While we concur that the PIP strip experiment is qualitative, we believe that this data provides important confirmatory data that IncE interacts with a SNX5 surface distinct from the PI binding site. As in our initial submission, this data is provided as supplemental data (Figure 1—figure supplement 2B). We have revised the text as follows:

“In the SNX5-PX_20-180:IncE_108-132 crystal structure, we observed no direct interaction between IncE_108-132 and the previously observed PIP binding pocket (Figure 1—figure supplement 3A). […] Together, this data supports the notion that binding of IncE to SNX5-PX does not interfere with SNX5 binding to PIPs.”

In the Discussion, we have revised the text as follows:

“However, our structure revealed no major conformational changes in the PX domain or the BAR domain-interacting surface. This finding is consistent with our observation that IncE peptide does not interfere with SNX5 binding to immobilized phospholipids or to SNX1.”

2) No information is presented on the effect of SNX5 mutations with respect to its localization to endosomes vs. the bacterial inclusion.

We have now included a new figure (Figure 2—figure supplement 1) in which we compare the localization of transfected FLAG-SNX5WT and SNX5_Y132D,F136D in Chlamydia-infected cells. Whereas wild type FLAG-SNX5 is robustly recruited to the inclusion, FLAG-SNX5_Y132D,F136D fails to localize to the inclusion.

We have edited the text as follows:

“We previously demonstrated a robust recruitment of full-length FLAG-SNX5_WT to the C. trachomatis inclusion and associated tubules (Mirrashidi, 2015). We next determined whether the IncE binding groove is necessary for recruitment of SNX5 to the C. trachomatis inclusion by analyzing the localization of FLAG-SNX5_{Y132D, F136D} during infection. FLAG-SNX5_Y132D,F136D fails to localize to the inclusion (Figure 2—figure supplement 1), although endogenous SNX6 was still recruited. Together, these data provide further support that IncE interacts with the SNX5 hydrophobic binding groove.”

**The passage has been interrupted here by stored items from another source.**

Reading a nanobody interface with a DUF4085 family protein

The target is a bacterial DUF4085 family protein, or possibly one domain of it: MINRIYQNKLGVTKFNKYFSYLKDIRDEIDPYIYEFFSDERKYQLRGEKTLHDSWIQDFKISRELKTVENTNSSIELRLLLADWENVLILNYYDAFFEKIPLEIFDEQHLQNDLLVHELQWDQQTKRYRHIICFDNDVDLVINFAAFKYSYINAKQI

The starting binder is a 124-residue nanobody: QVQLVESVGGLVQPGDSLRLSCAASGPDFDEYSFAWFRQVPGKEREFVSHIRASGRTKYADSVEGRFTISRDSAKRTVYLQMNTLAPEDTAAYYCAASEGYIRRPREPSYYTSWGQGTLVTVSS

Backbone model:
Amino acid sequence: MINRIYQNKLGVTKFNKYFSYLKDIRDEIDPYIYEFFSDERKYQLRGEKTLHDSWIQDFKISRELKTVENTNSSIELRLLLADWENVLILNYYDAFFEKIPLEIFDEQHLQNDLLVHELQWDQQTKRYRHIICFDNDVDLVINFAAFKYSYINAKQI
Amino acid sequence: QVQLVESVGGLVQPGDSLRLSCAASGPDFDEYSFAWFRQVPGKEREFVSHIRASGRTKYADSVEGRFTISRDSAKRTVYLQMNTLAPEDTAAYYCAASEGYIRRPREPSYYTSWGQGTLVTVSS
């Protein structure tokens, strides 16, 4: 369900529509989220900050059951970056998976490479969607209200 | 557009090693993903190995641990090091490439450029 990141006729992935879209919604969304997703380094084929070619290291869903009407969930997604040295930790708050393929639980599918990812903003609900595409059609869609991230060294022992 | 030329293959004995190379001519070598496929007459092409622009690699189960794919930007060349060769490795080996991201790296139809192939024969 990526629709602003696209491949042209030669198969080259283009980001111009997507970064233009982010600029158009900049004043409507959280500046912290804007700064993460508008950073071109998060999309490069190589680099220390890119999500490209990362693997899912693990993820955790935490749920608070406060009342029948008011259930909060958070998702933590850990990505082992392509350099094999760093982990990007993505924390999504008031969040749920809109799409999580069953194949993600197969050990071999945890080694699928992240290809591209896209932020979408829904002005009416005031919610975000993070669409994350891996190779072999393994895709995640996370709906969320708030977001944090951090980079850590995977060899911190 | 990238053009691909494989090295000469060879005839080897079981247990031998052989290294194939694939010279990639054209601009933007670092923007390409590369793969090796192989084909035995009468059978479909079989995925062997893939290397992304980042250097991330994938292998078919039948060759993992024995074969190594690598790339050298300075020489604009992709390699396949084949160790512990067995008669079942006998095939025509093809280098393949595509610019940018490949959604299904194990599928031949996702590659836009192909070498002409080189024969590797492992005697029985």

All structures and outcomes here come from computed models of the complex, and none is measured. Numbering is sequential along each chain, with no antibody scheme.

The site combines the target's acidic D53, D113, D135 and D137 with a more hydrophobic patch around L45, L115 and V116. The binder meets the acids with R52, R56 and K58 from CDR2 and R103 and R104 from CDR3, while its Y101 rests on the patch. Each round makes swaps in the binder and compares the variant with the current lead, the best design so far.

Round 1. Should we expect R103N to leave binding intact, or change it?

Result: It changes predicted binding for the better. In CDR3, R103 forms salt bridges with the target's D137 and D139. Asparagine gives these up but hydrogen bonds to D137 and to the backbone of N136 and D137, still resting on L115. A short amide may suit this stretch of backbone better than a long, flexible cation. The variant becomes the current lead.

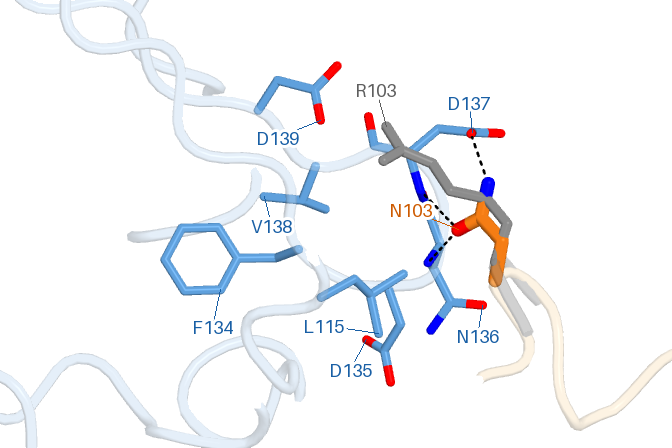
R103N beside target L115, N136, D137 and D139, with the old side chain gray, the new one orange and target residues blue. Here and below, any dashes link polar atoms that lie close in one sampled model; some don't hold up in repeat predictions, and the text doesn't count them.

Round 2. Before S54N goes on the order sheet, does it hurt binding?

3) Based on the model one would expect structural similarity between the CI-MPR tail and IncE. Has this been looked at? Moreover, how do the authors envision competition between IncE and CI-MPR to occur? Is this via mass action due to excessive production of IncE or is the affinity of SNX5 higher for IncE compared to the MPR?

The C-terminal tail of CI-MPR is predicted to be “unstructured”, but contains hydrophobic elements that could potentially mimic IncE. Without a direct binding assay or a structural model, it would be highly speculative to comment on the mechanisms of binding between CI-MPR and SNX5.